A presidente do Instituto Nacional de Investigação e Desenvolvimento Agrário (INIDA) destacou hoje a importância de se apostar em novas tecnologias na agricultura para responder às dificuldades existentes no cultivo, face às alterações climáticas.

Nora Silva falava na Cidade da Praia à margem de um ateliê de formação sobre “Agricultura inteligente face ao clima”, com o objetivo principal de reforçar a capacidade dos intervenientes das plataformas pró-agricultura inteligente e agroecologia.

Para a presidente do INIDA, se Cabo Verde quer de facto adequar às mudanças climáticas, tem de mudar a “forma de fazer agricultura”, isto é, de haver um “suporte para os agricultores”, no sentido de ultrapassarem os desafios, nomeadamente com “a falta de água e de condições tecnológicas”.

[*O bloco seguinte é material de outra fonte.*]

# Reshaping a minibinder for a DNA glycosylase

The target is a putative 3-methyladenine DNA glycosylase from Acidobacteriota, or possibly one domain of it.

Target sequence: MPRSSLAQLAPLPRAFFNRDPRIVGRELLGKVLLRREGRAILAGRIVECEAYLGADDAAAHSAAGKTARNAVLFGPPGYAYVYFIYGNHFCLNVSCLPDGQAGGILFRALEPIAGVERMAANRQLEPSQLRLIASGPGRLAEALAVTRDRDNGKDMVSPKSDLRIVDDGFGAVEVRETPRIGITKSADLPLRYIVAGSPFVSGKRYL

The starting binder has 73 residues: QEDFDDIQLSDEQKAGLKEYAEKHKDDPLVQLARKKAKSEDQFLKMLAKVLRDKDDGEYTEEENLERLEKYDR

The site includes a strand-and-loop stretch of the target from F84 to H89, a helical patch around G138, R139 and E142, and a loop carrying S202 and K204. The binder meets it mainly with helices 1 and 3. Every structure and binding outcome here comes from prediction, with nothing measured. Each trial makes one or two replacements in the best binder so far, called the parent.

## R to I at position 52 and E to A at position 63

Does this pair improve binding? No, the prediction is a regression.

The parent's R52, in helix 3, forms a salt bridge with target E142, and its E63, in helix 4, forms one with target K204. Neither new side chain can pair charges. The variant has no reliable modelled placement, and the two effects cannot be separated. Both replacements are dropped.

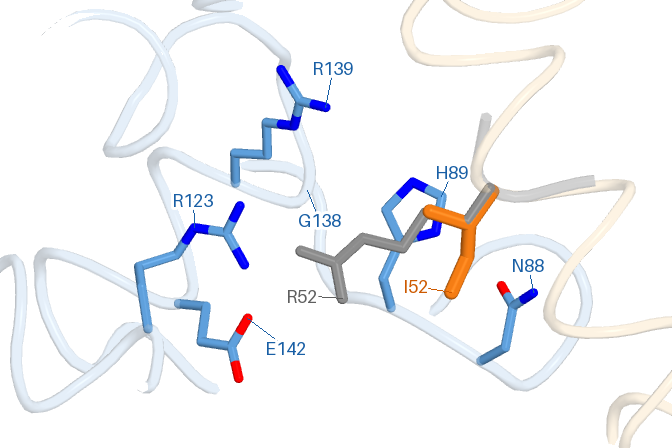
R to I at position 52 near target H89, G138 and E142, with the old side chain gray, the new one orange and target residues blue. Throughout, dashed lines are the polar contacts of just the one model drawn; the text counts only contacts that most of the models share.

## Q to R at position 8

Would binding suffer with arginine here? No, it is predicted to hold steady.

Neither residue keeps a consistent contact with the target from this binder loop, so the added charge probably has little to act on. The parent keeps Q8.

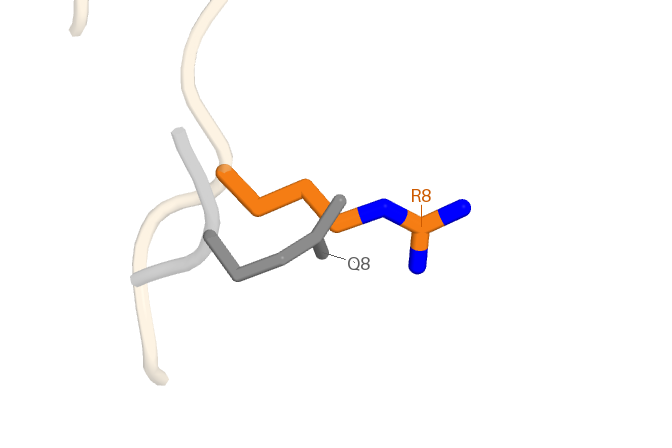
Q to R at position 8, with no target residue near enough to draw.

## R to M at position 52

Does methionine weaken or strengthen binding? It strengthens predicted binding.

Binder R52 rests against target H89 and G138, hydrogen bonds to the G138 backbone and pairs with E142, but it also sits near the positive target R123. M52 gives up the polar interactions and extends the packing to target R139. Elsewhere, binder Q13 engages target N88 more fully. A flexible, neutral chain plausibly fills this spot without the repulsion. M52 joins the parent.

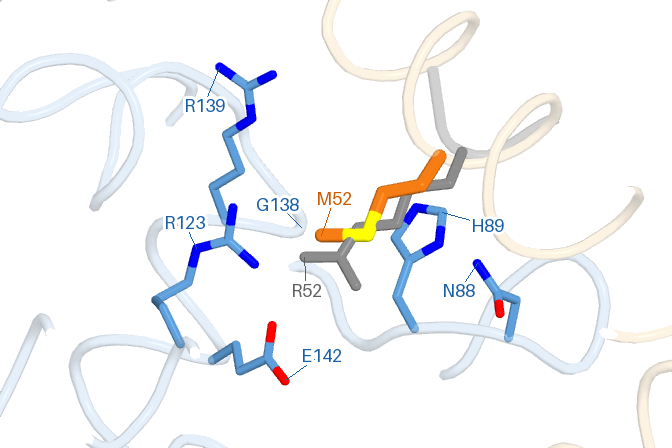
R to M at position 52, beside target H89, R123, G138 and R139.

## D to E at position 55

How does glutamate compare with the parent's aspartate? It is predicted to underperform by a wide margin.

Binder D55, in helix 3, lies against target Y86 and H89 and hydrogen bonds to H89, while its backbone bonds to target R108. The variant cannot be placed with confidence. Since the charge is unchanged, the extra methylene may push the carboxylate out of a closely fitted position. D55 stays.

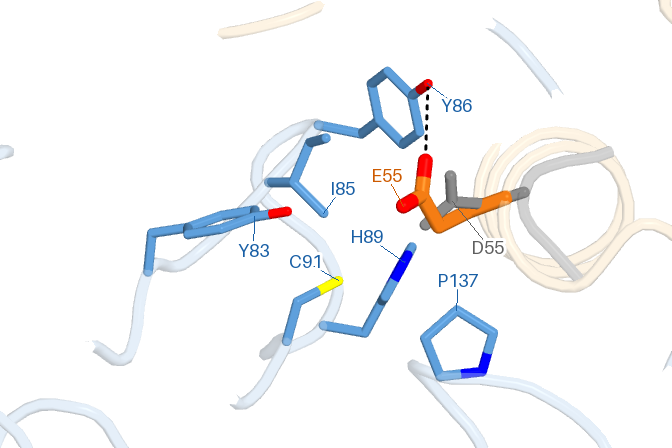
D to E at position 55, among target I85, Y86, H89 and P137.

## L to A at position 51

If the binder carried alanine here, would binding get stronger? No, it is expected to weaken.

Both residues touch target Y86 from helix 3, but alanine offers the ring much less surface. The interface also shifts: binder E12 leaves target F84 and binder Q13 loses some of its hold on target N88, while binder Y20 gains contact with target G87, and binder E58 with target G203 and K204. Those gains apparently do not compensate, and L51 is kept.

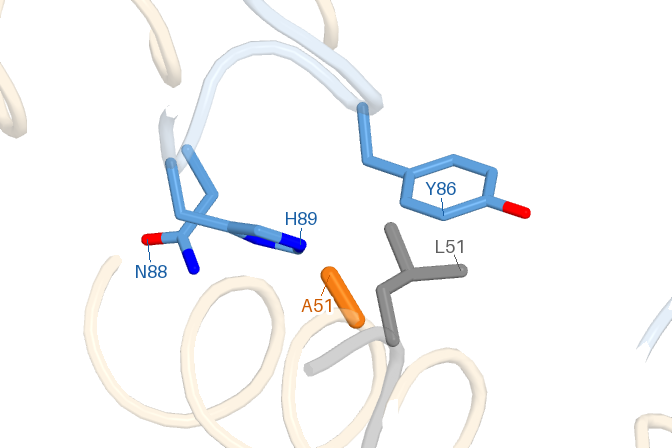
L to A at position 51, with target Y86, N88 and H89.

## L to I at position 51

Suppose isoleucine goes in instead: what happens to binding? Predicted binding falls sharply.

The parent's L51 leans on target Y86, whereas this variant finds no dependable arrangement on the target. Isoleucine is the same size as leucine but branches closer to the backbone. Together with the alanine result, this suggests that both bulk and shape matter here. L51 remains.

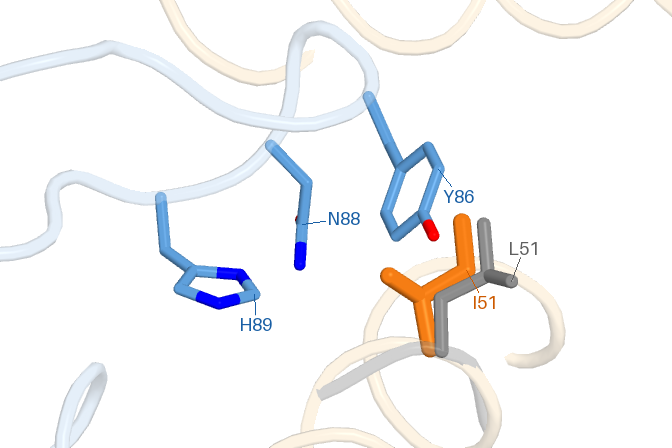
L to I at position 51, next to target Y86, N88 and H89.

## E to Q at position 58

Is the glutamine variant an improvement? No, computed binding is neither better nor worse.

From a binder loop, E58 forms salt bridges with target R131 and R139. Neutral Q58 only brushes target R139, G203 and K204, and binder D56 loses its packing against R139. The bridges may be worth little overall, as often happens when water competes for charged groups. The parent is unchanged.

“Portanto, se não apostarmos em novas tecnologias, no sentido de responder a essas dificuldades, não conseguiremos acompanhar também todos esses desafios das mudanças climáticas”, sintetizou a mesma fonte.

Perante isso, a presidente do INIDA afirmou que as dificuldades em fazer agricultura “são cada vez maiores”, pelo que recomenda a disponibilização de novas tecnologias aos agricultores e a adoção de novas práticas.

“Os agricultores devem adoptar cada vez mais a rega gota a gota que, permite economizar mais água, visto que a agricultura em Cabo Verde é praticamente dependente de água e cultivar mais áreas”, sublinhou.

Por outro lado, o representante dos agricultores de Ribeira dos Picos, no concelho de Santa Cruz, Benjamim Mendes, concordou com a necessidade de adoção de medidas para evitar perdas na agricultura, adiantando que já trabalham com menos químico, com a pretensão de salvar a plantação e “ganhar mais saúde”.

Entretanto, recomendou a utilização do sistema de rega inteligente, ou seja, rega gota a gota e a utilização de energias renováveis, isto é, a colocação de painéis solares e energia eólica, com o objetivo de “reduzir os efeitos das mudanças climáticas”, referiu.

A formação sobre “Agricultura inteligente face ao clima”, iniciada hoje, decorre até quarta-feira, 20, com a participação de 20 técnicos ligados ao sector.

O ateliê tem o financiamento da Comissão Europeia, como ponto focal do CORAF em Cabo Verde, o Instituto Nacional de Agricultura (INIDA), juntamente com o Conselho para Pesquisa e Desenvolvimento Agrícola na África Ocidental e Central (CORAF/WECARD).